In the entries below, find the line with "The substitution p.Val58Gln, in" and the line with "With p.Asp18Pro in". Return those two lines and all lines between them, exactly.
--- Input Enclosed Below ---
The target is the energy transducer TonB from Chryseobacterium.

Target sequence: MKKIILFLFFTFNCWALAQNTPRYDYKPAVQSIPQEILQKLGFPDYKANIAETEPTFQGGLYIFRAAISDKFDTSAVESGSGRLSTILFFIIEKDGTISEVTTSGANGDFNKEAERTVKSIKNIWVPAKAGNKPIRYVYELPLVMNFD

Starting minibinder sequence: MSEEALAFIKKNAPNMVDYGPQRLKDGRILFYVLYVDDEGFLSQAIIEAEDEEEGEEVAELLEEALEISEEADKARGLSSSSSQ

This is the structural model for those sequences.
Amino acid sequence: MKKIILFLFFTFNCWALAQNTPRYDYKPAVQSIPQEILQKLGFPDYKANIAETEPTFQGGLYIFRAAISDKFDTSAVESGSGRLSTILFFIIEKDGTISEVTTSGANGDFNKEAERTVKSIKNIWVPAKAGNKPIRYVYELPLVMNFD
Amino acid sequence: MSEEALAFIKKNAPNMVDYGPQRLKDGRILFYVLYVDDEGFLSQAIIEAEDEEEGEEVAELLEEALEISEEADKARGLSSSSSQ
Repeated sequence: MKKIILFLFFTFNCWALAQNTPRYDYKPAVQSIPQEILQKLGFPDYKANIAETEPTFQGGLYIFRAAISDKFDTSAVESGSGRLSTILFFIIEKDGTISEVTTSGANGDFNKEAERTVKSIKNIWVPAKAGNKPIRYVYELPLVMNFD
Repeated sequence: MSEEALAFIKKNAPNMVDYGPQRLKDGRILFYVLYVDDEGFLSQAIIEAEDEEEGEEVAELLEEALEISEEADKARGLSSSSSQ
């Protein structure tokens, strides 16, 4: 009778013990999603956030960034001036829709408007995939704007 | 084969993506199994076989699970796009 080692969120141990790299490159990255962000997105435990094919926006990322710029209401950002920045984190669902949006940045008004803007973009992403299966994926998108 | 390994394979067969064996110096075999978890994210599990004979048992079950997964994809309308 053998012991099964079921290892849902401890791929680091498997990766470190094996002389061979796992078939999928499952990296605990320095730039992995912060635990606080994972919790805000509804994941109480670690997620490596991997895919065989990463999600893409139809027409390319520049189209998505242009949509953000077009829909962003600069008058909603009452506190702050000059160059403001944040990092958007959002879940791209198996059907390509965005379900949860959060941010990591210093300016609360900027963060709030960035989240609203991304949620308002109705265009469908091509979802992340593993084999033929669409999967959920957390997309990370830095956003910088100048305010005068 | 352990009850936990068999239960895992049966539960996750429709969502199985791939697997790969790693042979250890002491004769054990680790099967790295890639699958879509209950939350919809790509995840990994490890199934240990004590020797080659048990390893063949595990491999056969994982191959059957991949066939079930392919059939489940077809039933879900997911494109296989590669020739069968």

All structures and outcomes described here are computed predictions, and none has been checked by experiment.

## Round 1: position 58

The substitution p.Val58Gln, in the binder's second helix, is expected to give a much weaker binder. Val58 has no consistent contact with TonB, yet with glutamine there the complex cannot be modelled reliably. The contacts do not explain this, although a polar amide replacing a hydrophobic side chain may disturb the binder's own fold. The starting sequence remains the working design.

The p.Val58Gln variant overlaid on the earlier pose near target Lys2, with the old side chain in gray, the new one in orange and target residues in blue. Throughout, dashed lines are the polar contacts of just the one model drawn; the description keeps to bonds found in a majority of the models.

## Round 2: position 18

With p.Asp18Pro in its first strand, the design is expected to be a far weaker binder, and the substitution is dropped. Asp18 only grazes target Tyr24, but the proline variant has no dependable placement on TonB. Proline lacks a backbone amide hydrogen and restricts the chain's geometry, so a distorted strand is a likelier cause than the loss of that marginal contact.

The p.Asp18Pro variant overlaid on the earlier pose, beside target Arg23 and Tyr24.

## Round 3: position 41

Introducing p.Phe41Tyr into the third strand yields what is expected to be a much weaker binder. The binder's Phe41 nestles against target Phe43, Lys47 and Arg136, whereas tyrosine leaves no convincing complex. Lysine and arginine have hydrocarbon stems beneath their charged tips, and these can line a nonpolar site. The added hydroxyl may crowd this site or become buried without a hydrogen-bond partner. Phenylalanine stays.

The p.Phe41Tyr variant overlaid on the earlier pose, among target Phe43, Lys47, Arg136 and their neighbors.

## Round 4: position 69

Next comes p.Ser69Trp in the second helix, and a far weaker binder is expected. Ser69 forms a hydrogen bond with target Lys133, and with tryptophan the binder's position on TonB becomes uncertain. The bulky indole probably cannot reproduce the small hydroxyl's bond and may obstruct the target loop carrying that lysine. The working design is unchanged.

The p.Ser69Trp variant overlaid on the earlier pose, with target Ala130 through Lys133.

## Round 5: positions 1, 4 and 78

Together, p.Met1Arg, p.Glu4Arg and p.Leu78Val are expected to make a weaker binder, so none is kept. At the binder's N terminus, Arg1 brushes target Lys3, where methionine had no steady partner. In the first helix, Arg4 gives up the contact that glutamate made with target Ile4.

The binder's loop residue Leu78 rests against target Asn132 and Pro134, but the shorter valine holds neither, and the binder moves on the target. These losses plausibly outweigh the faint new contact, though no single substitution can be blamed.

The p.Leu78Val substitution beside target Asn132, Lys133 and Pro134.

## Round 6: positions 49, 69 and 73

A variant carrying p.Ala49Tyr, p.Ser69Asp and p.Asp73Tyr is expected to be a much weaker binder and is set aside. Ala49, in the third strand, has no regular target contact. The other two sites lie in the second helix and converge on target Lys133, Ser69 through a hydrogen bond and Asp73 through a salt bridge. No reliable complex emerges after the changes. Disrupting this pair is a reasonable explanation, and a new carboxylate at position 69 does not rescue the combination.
--- End of Enclosed Input ---
> Worked solution:
The substitution p.Val58Gln, in the binder's second helix, is expected to give a much weaker binder. Val58 has no consistent contact with TonB, yet with glutamine there the complex cannot be modelled reliably. The contacts do not explain this, although a polar amide replacing a hydrophobic side chain may disturb the binder's own fold. The starting sequence remains the working design.

The p.Val58Gln variant overlaid on the earlier pose near target Lys2, with the old side chain in gray, the new one in orange and target residues in blue. Throughout, dashed lines are the polar contacts of just the one model drawn; the description keeps to bonds found in a majority of the models.

## Round 2: position 18

With p.Asp18Pro in its first strand, the design is expected to be a far weaker binder, and the substitution is dropped. Asp18 only grazes target Tyr24, but the proline variant has no dependable placement on TonB. Proline lacks a backbone amide hydrogen and restricts the chain's geometry, so a distorted strand is a likelier cause than the loss of that marginal contact.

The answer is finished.